Diskusi ini sendiri mengundang perwakilan Kemenpora namun tidak hadir. Moderator diskusi, Fiorentina Refani dari Bioekonomi Center of Economic and Law Studies (Celios), mengatakan pelibatan Gen Z semestinya tidak hanya sekedar meramaikan panggung, namun masukannya harus diakomodir. 

“Pemerintah yang tidak hadir dalam diskusi ini, simaklah masukan dari kami: ubah kebijakan pemerintah untuk generasi muda. Ambil sikap lebih ambisius dalam mengurangi emisi,” kata dia. 

Generasi muda saat ini tumbuh di tengah kecemasan soal krisis iklim yang terus memburuk. Mereka menanggung beban dari keputusan ekonomi masa lalu yang menempatkan pertumbuhan di atas keberlanjutan, merasakan suhu bumi yang semakin panas, polusi udara yang semakin pekat, bencana banjir yang semakin sering, kekeringan dan kerusakan lingkungan, serta dampak sosial lainnya.

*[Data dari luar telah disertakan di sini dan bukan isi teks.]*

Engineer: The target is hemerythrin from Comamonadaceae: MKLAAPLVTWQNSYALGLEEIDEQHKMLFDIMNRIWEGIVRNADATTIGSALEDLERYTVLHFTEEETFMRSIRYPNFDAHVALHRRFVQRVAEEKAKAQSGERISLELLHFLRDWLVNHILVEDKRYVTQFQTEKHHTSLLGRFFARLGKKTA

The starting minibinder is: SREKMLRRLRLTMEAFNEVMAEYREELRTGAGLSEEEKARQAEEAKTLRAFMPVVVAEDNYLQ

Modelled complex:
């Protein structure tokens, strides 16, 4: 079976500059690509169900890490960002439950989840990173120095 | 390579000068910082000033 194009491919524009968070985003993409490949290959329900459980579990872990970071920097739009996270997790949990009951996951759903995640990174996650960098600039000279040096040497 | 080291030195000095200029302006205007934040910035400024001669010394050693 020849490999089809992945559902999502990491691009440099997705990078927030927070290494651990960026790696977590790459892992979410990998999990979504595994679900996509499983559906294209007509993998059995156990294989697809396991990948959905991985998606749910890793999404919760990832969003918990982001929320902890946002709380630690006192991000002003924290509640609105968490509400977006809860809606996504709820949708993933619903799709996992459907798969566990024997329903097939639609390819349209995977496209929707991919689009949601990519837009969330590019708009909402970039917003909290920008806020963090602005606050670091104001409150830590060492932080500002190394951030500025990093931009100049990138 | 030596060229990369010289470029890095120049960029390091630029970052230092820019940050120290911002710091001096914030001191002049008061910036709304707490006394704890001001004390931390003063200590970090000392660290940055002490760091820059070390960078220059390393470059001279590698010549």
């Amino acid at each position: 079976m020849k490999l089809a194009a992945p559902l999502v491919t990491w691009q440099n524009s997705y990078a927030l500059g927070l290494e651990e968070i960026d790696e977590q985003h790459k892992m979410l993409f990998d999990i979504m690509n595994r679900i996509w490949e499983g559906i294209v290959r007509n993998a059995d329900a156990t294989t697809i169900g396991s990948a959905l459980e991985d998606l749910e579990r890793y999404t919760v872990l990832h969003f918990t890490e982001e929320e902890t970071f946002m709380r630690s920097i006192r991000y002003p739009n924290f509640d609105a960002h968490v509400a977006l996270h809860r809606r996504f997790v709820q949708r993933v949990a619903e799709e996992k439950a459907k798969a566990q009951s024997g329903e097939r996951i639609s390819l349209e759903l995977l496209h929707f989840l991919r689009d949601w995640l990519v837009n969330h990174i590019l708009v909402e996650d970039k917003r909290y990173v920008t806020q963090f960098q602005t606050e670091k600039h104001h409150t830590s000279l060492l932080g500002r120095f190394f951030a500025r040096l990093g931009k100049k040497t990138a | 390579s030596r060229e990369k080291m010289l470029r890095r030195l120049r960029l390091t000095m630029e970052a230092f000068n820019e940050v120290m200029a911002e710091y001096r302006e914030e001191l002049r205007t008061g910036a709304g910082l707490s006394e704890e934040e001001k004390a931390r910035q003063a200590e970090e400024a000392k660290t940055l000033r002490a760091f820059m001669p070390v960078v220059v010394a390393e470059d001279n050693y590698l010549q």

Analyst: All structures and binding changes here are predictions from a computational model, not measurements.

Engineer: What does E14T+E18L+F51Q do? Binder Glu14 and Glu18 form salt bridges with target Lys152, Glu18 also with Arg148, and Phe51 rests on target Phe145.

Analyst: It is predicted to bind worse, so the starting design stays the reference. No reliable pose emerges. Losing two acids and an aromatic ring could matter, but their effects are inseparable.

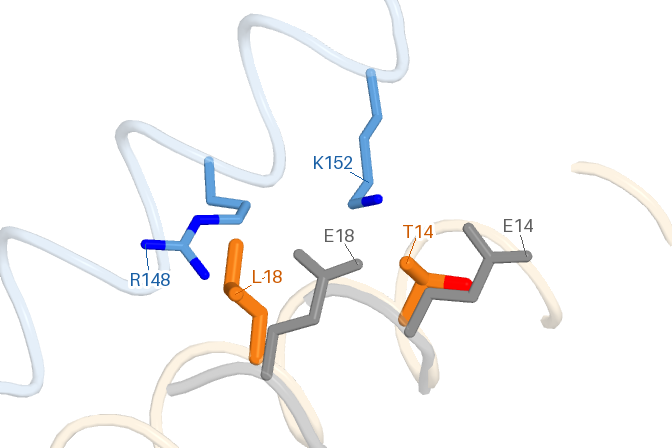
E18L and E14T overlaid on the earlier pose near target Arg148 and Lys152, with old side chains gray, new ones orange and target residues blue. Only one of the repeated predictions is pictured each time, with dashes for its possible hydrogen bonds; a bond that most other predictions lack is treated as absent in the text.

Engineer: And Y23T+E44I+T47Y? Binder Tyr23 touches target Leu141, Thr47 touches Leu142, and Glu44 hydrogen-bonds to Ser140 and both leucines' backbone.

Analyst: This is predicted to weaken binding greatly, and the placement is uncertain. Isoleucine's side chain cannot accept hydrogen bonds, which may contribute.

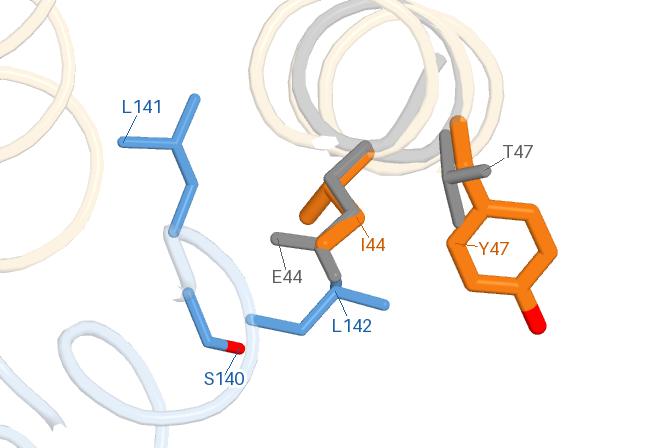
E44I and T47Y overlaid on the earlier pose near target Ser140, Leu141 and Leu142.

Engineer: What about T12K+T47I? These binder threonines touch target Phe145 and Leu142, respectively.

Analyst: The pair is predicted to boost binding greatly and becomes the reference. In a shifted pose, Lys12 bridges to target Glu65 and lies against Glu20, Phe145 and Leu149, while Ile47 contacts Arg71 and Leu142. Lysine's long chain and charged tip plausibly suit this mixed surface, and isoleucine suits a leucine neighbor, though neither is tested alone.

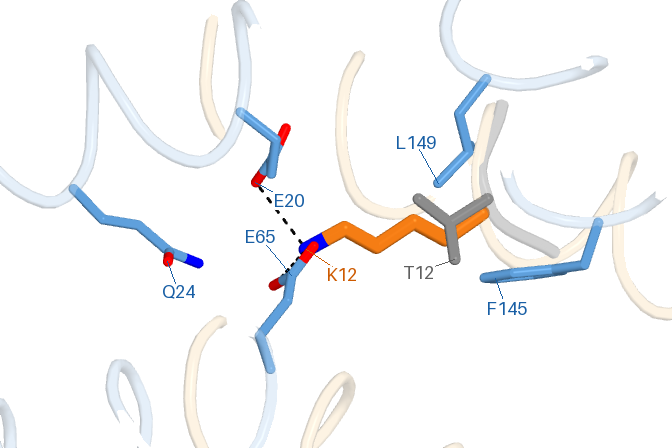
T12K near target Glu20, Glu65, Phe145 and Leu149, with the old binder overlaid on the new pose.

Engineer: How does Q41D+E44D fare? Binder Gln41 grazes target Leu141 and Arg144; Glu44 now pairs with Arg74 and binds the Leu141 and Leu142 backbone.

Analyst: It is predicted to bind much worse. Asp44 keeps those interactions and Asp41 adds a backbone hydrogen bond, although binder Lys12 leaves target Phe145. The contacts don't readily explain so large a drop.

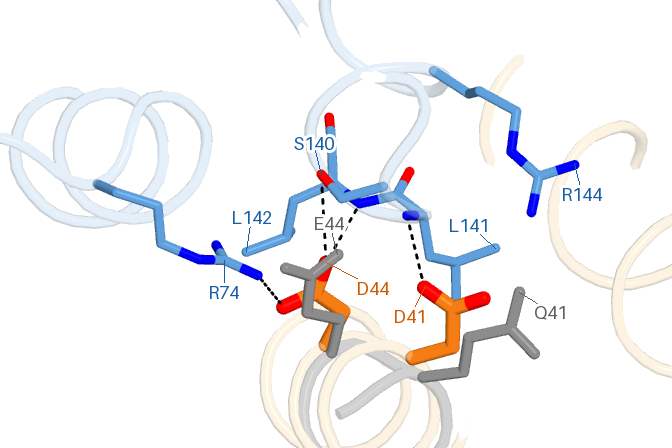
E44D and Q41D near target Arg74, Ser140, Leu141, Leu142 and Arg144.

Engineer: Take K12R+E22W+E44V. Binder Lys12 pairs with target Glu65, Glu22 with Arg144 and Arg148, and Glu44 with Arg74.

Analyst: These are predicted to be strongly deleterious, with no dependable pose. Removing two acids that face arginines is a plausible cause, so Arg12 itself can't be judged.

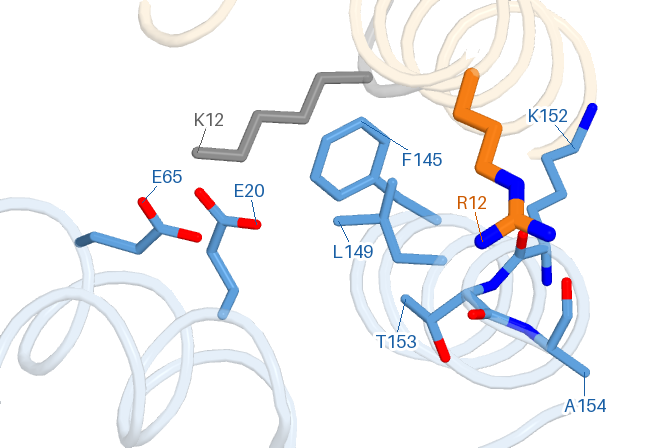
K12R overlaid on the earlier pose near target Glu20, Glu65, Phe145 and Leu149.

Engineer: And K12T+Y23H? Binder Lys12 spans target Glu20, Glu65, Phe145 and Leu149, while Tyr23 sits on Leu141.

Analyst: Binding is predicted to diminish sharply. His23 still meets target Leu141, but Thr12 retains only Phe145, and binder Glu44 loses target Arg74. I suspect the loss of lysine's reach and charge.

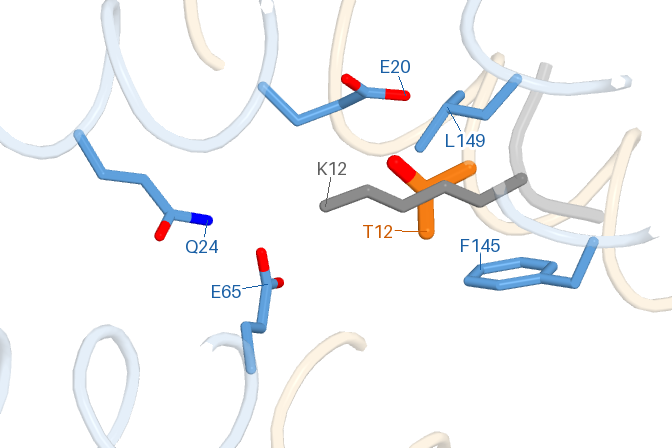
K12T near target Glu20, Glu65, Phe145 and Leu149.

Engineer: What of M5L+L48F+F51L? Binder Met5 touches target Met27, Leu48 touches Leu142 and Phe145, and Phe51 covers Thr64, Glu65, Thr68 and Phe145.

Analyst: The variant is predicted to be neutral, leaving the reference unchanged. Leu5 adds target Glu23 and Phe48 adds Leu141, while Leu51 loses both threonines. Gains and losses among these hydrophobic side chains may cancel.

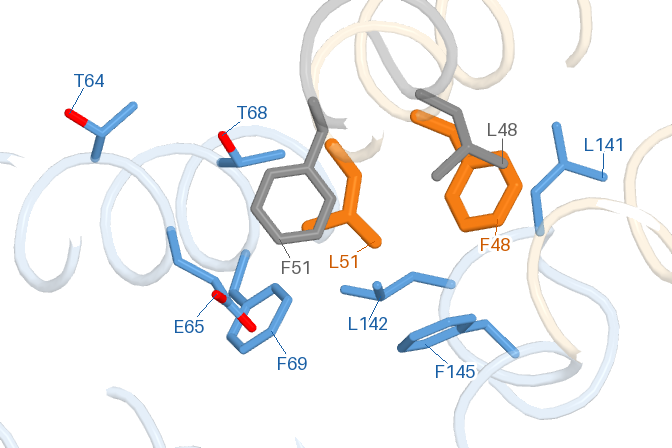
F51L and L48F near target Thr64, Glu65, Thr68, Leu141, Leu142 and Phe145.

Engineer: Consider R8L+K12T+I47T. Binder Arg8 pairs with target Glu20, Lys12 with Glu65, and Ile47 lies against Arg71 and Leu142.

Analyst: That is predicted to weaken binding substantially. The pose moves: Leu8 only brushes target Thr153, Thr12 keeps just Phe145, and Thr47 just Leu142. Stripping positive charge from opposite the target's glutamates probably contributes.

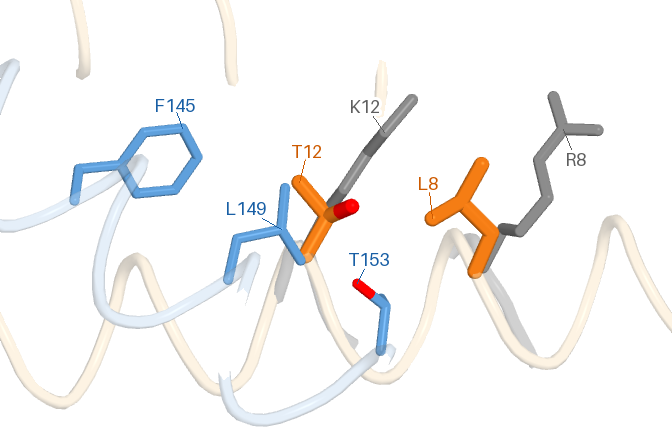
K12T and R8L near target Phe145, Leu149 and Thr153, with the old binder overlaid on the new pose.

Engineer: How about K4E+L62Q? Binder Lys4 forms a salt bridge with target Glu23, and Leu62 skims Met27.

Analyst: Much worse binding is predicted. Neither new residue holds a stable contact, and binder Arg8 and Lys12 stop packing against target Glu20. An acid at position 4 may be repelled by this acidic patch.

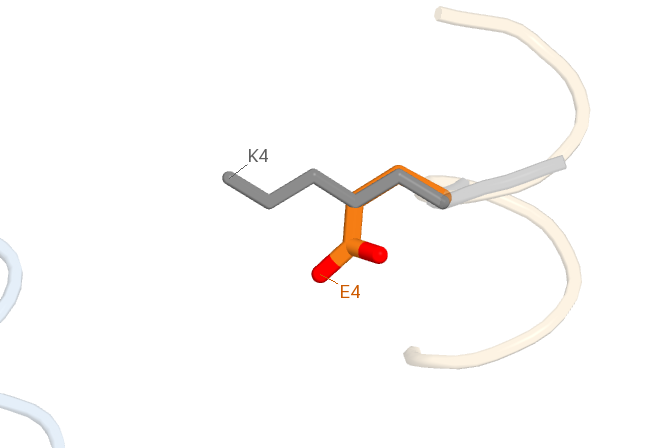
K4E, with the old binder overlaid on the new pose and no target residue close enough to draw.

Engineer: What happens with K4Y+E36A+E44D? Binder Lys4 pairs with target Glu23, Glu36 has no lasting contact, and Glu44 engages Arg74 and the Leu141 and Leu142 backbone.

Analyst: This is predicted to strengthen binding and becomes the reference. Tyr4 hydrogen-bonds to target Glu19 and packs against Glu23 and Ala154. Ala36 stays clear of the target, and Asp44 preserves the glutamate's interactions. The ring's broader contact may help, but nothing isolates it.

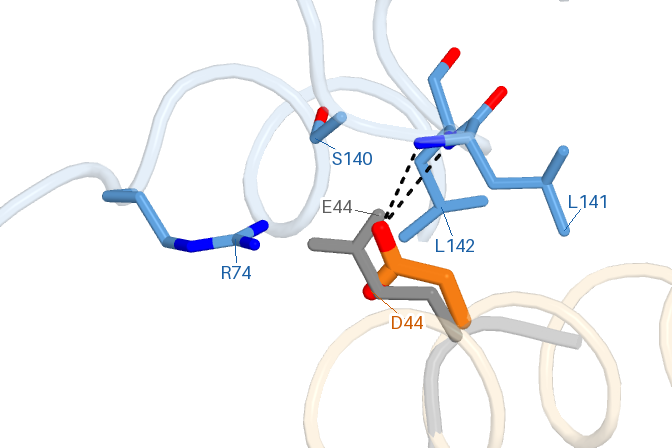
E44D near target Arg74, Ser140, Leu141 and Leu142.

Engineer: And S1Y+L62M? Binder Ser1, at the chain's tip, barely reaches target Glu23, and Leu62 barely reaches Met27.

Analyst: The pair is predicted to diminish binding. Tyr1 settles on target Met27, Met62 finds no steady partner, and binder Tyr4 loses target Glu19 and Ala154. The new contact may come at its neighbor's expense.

Semakin Banyak Gen Z Menjadi Aktivis Lingkungan

Dian Irawati dari lembaga riset Kawula17 juga mengungkapkan hasil riset yang dilakukan lembaganya. Pada survei publik yang dilakukan di kuartal ketiga 2025 terhadap 404 responden, kata Dian, ada dua isu utama yang disoroti oleh masyarakat. Isu itu adalah inefisiensi pengelolaan sampah (33 persen), dan kerusakan lingkungan akibat tambang (32 persen).

Meningkatnya perhatian terhadap isu-isu ini didorong oleh maraknya publikasi terkait hal-hal yang merusak alam Indonesia. Misalnya saja kasus tambang di Raja Ampat yang memicu kampanye #SaveRajaAmpat, dan isu perampasan hutan adat (26 persen ) yang turut mengemuka lewat kampanye #SavePulauPadar. 

“Tren ini menunjukkan, dalam dua tahun terakhir kesadaran publik semakin kuat terhadap pentingnya perlindungan ekosistem dan keadilan lingkungan di Indonesia,” ucap Dian.

Survei lain terhadap 1.342 responden muda menunjukkan peningkatan signifikan dalam tingkat aktivisme. Sebanyak 42 persen tergolong participant - naik dari yang sebelumnya hanya spectator - dan 35 persen activist

“Artinya, semakin banyak anak muda yang tertarik dan terlibat dalam isu lingkungan, HAM, gender, dan antikorupsi,” jelas Dian.

Sayangnya anak muda sering dipandang sebagai beban, bukan pihak yang rentan dan harus dilindungi. Padahal, anak muda adalah kelompok paling rentan terhadap dampak perubahan iklim. Sudah seharusnya mereka dilibatkan sebagai aktor karena ini menyangkut masa depan.

Sementara menghadapi krisis iklim, dunia sudah menyepakati Perjanjian Paris untuk menahan suhu global di bawah 1,5°C dibandingkan tingkat pra-industri. Saat ini suhu telah meningkat 1,3°C. Bahkan dalam skenario paling optimistis, kenaikan diperkirakan mencapai 1,9°C,  melampaui ambang batas aman. 

“Kebijakan iklim Indonesia masih belum cukup ambisius. Emisi tetap meningkat, bahkan dengan bantuan sektor kehutanan,” ujar Febri.

Jaringan Climate Rangers di 32 provinsi, anak muda Indonesia menyampaikan sejumlah tuntutan untuk mengatasi masalah perubahan iklim. Mereka menuntut kebijakan iklim yang adil dan ambisius, transisi berkeadilan, keadilan finansial dan pertanggungjawaban historis, serta partisipasi bermakna orang muda. 

Sedangkan untuk Pemerintah Indonesia, Climate Rangers menuntut pengesahan kebijakan berkeadilan iklim, penghentian solusi palsu, percepatan transisi energi berkeadilan, pendanaan solusi rakyat, dan kebijakan yang berpihak pada keadilan lingkungan.